Liputan6.com, Jakarta - Yang Huiyan, sosok yang pernah menyandang status perempuan terkaya di Asia itu telah menyaksikan kekayaannya anjlok hingga USD 25 miliar selama dua tahun terakhir.
Salah satu penyebabnya karena saham perusahaannya yang bergerak di bidang properti, Country Garden telah merosot ke level terendah sepanjang masa akibat penurunan laba dan krisis utang.
Baca Juga
Melansir Forbes, Selasa (16/8/2023), kekayaan Yang Huiyan per hari ini ditaksir mencapai USD 4,4 miliar. Dengan kekayaan tersebut, ia berada di posisi 643 dalam daftar orang terkaya di dunia.
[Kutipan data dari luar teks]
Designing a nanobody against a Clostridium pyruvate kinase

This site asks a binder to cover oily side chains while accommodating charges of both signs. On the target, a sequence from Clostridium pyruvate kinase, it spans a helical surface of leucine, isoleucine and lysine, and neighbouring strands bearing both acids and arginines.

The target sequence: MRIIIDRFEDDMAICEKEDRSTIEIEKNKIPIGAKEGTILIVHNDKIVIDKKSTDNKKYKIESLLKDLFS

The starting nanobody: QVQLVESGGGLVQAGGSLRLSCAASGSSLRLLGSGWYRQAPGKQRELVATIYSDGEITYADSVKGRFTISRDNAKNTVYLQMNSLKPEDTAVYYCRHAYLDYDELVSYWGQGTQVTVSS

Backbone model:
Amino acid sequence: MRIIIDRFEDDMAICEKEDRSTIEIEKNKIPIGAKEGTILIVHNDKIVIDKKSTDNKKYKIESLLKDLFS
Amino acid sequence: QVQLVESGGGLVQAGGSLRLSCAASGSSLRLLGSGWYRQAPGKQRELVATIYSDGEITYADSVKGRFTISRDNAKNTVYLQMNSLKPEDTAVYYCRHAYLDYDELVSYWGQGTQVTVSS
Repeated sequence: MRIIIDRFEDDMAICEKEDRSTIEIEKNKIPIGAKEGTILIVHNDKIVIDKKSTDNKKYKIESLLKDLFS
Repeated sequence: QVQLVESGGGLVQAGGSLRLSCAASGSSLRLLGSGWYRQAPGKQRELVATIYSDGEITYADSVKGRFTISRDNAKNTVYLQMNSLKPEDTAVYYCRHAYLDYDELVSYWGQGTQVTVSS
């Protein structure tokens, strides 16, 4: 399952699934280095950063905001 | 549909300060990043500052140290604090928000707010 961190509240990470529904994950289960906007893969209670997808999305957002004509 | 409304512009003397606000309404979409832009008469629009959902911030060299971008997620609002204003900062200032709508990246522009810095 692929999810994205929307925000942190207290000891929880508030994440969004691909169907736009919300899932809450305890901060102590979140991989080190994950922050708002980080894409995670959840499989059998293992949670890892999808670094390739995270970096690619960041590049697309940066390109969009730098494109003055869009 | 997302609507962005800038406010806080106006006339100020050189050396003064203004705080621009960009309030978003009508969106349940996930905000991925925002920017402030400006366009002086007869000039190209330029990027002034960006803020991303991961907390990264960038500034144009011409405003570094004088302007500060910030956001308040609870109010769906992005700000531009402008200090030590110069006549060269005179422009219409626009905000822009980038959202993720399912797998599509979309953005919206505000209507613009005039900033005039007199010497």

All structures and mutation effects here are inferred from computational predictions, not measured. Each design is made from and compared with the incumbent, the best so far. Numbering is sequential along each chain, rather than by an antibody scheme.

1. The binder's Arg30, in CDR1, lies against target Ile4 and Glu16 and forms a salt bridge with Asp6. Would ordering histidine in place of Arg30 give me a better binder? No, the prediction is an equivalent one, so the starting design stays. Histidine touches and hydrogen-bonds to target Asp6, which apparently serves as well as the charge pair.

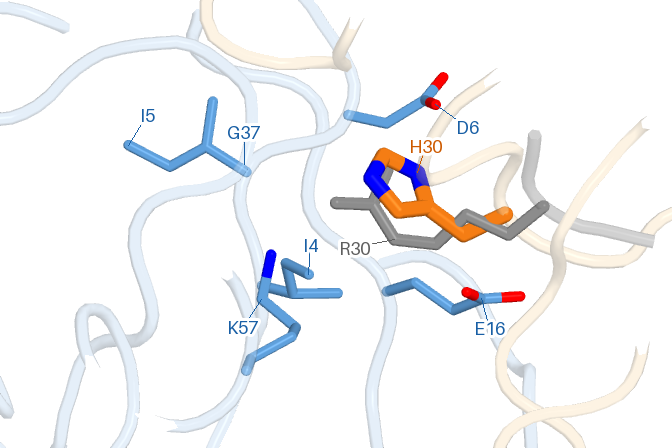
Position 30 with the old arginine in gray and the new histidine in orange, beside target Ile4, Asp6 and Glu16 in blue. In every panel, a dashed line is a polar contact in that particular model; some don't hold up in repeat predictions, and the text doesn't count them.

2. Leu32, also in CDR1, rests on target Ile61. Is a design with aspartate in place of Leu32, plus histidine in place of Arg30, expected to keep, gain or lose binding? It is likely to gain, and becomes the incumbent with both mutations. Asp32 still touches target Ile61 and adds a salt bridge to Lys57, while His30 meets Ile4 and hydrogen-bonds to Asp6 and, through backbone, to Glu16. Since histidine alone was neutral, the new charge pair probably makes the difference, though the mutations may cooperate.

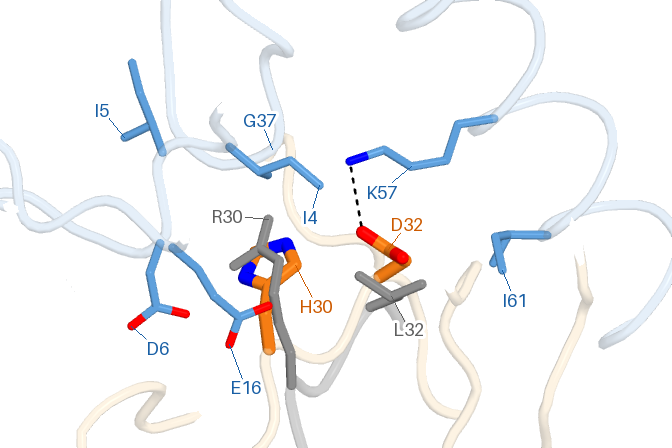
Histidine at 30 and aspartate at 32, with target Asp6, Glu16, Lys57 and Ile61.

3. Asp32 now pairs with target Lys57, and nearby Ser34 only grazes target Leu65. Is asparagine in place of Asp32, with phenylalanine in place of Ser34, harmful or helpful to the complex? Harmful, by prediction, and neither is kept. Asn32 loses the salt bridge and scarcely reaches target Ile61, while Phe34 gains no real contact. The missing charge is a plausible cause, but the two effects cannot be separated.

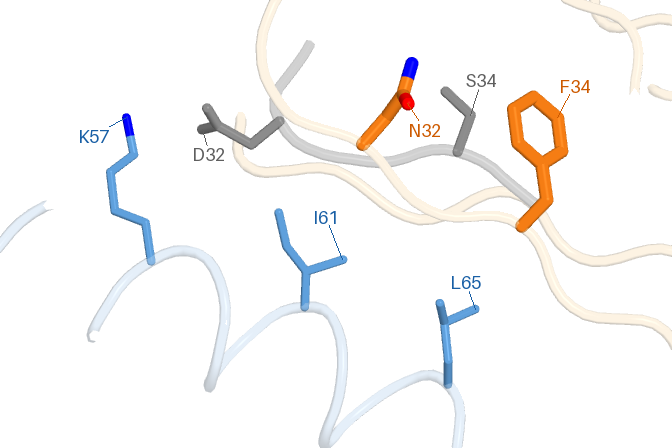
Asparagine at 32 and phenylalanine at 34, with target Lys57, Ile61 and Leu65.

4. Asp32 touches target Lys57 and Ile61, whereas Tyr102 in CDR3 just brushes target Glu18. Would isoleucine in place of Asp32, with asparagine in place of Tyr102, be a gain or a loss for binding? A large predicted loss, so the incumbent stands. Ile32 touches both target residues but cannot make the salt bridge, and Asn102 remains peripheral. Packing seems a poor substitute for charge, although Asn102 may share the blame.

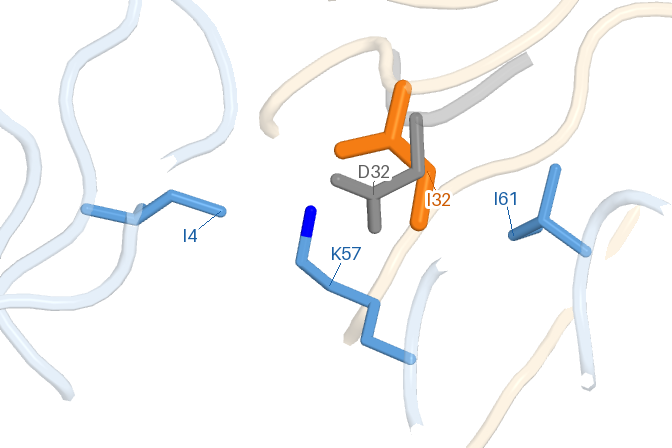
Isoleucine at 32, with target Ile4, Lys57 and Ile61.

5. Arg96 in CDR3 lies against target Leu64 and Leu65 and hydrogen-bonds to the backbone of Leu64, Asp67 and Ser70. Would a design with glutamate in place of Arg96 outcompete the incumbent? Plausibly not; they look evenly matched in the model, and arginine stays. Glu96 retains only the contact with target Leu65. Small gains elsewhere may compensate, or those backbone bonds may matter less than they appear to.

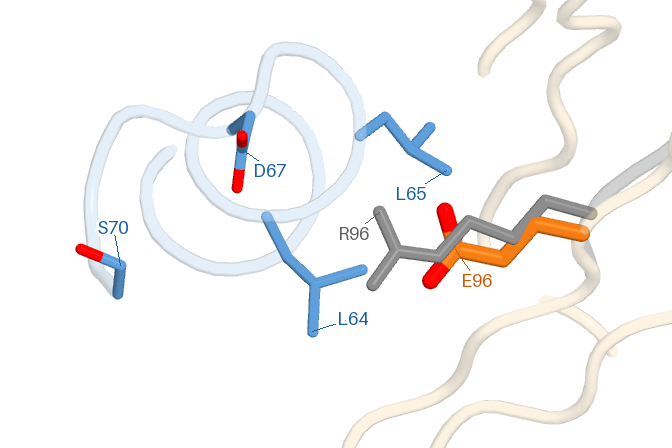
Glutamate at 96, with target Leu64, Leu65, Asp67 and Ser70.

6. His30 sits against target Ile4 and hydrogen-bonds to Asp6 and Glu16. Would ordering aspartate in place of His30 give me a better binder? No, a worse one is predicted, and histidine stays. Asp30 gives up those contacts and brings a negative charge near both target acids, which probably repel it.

Yang Huiyan debut sebagai miliarder perempuan termuda di dunia pada 2007 lalu saat berusia 26 tahun.
Advertisement
Kekayaan Yang Huiyan sempat mencapai USD 29,6 miliar pada 2021, artinya terjadi penurunan sekitar USD 25,2 miliar atau 85 persen jika dibandingkan dengan kekayaannya saat ini. Sebagian besar kekayaannya saat itu berasal dari 57 persen sahamnya di perusahaan.
Namun, saham tersebut kehilangan sepertiga dari nilainya pekan ini di tengah berita bahwa perusahaan telah melewatkan pembayaran bunga obligasi sebesar USD 22,5 juta.
Country Garden masih memiliki masa tenggang 30 hari untuk melakukan pembayaran yang jatuh tempo pada 6 Agustus, tetapi perusahaan telah mulai persiapan untuk restrukturisasi utang. Juru bicara Country Garden sebelumnya mengatakan bahwa kas Country Garden yang dapat digunakan telah menurun seiring penurunan penjualan.
Lama dianggap sebagai pemain papan atas di pasar real estate China, perusahaan tersebut sebelumnya telah memisahkan diri sebagai salah satu dari sedikit pengembang properti yang tersisa yang mampu memenuhi kewajiban utangnya.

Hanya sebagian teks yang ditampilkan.